If trying to spot computer-generated media after the fact is too tricky, another option is to label it in advance with a digital watermark. As with the paper sort, the idea is to add a distinguishing feature that is subtle enough not to compromise the quality of the text or image, but that is obvious to anyone who goes looking for it.

One technique for marking text was proposed by a team at the University of Maryland in July 2023, and added to by a team at University of California, Santa Barbara, who presented their tweaks at NeurIPS. The idea is to fiddle with a language model’s word preferences. First, the model randomly assigns a clutch of words it knows to a “green” group, and puts all the others in a “red” group. Then, when generating a given block of text, the algorithm loads the dice, raising the probability that it will plump for a green word instead of one of its red synonyms. Checking for watermarking involves comparing the proportion of green to red words—though since the technique is statistical, it is most reliable for longer chunks of writing.

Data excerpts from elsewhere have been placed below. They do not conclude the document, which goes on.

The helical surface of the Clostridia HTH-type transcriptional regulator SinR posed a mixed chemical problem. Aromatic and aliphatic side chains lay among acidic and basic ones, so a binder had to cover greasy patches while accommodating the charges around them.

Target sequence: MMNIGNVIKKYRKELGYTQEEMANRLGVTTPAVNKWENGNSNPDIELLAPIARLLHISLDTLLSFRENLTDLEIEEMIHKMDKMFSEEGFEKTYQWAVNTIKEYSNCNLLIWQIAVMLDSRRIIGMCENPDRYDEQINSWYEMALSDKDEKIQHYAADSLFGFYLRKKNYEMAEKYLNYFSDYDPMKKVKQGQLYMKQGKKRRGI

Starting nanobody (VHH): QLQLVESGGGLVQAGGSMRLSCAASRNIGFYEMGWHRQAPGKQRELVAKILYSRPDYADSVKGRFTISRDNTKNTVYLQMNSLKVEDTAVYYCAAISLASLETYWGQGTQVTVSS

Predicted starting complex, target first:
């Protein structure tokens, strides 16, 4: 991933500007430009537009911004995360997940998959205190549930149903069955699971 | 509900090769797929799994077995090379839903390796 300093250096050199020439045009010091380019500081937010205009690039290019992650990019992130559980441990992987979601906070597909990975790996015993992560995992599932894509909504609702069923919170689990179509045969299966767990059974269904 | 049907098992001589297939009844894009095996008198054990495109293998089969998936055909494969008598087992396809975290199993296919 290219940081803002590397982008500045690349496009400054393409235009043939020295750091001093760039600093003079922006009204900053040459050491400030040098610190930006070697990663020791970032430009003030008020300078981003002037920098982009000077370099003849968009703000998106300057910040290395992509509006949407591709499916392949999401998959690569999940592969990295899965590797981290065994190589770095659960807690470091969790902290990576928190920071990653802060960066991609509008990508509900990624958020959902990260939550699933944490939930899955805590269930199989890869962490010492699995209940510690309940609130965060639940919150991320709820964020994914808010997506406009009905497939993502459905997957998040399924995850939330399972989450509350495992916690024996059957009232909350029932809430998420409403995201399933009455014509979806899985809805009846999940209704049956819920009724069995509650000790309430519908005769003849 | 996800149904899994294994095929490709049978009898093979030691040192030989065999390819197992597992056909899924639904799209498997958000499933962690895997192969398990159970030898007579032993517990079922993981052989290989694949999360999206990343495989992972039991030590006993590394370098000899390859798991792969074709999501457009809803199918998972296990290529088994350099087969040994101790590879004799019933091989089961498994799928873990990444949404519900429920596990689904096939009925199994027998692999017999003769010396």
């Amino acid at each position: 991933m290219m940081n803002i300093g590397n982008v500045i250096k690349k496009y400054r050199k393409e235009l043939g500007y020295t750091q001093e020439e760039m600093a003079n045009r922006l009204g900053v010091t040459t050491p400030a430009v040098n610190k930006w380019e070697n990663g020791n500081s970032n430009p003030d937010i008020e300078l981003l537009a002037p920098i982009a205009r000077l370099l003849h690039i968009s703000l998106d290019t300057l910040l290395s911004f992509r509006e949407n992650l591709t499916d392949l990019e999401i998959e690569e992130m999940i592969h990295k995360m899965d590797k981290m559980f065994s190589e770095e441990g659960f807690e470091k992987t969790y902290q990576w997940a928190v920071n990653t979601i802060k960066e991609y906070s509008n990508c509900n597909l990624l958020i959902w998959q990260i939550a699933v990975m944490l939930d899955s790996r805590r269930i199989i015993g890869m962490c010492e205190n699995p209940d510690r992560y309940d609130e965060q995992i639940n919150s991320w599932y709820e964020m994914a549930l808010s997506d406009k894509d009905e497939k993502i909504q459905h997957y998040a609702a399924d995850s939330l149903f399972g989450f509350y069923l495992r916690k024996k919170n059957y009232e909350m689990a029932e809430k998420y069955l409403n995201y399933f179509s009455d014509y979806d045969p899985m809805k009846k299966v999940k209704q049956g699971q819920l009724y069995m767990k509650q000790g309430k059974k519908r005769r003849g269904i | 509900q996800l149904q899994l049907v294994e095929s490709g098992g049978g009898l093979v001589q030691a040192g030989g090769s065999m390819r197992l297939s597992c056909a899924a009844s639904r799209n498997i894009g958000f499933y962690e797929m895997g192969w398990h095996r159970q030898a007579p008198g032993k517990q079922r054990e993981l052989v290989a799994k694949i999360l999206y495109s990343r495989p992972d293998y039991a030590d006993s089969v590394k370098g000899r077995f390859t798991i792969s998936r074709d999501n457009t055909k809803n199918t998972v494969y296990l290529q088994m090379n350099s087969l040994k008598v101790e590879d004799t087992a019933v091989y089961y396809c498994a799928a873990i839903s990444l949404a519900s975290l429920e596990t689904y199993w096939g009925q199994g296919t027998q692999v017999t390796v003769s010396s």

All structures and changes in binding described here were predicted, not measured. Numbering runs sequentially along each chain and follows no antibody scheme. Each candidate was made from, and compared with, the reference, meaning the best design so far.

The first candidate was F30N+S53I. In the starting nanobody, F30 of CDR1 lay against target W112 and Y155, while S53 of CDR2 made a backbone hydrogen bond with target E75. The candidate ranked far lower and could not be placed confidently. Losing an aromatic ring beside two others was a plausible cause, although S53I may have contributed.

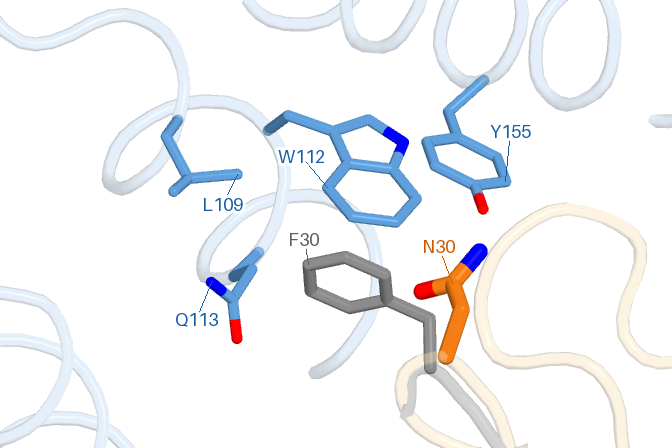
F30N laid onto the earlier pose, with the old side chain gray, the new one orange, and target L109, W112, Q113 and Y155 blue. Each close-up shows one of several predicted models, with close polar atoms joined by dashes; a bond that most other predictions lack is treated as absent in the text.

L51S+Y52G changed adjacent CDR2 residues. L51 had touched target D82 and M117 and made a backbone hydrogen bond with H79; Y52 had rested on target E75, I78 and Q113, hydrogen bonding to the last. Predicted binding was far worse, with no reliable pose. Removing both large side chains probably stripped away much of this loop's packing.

Many methods for watermarking images, meanwhile, involve tweaking the pixels in subtle ways, such as shifting their colours. The alterations are too subtle for human observers to notice, but can be picked up by computers. But cropping an image, rotating it, or even blurring and then resharpening it can remove such marks.

Another group of researchers at NeurIPS presented a scheme called “Tree-Ring” watermarking that is designed to be more robust. Diffusion models, the most advanced type of image-generation software, begin by filling their digital canvas with random noise, out of which the required picture slowly emerges. The tree-ring method embeds the watermark not in the finished picture, but in the noise at the start. If the software that created a picture is run in reverse, it will reproduce the watermark along with the noise. Crucially, the technique is less easy to thwart by fiddling with the final image.

But it is probably not impossible. Watermarkers are in an arms race with other researchers aiming to defeat their techniques. Another team led by Hanlin Zhang, Benjamin Edelman and Boaz Barak, all of Harvard University, presented a method (not yet peer-reviewed) that can, they say, erase watermarks. It works by adding a dash of new noise, then using a second, different AI model to remove that noise, which removes the original watermark in the process. They claim to be able to foil three new text-watermarking schemes proposed in 2023. In September scientists at the University of Maryland published a paper (also not yet peer-reviewed) claiming that none of the current methods of image watermarking—Tree-Rings included—is foolproof.

Nevertheless, in July 2023 America’s government announced “voluntary commitments” with several AI firms, including OpenAI and Google, to boost investment in watermarking research. Having imperfect safeguards is certainly better than having none (although open-source models, which users are free to tweak, will be harder to police.) But in the battle between the fakers and the detectives, it seems that the fakers have the upper hand.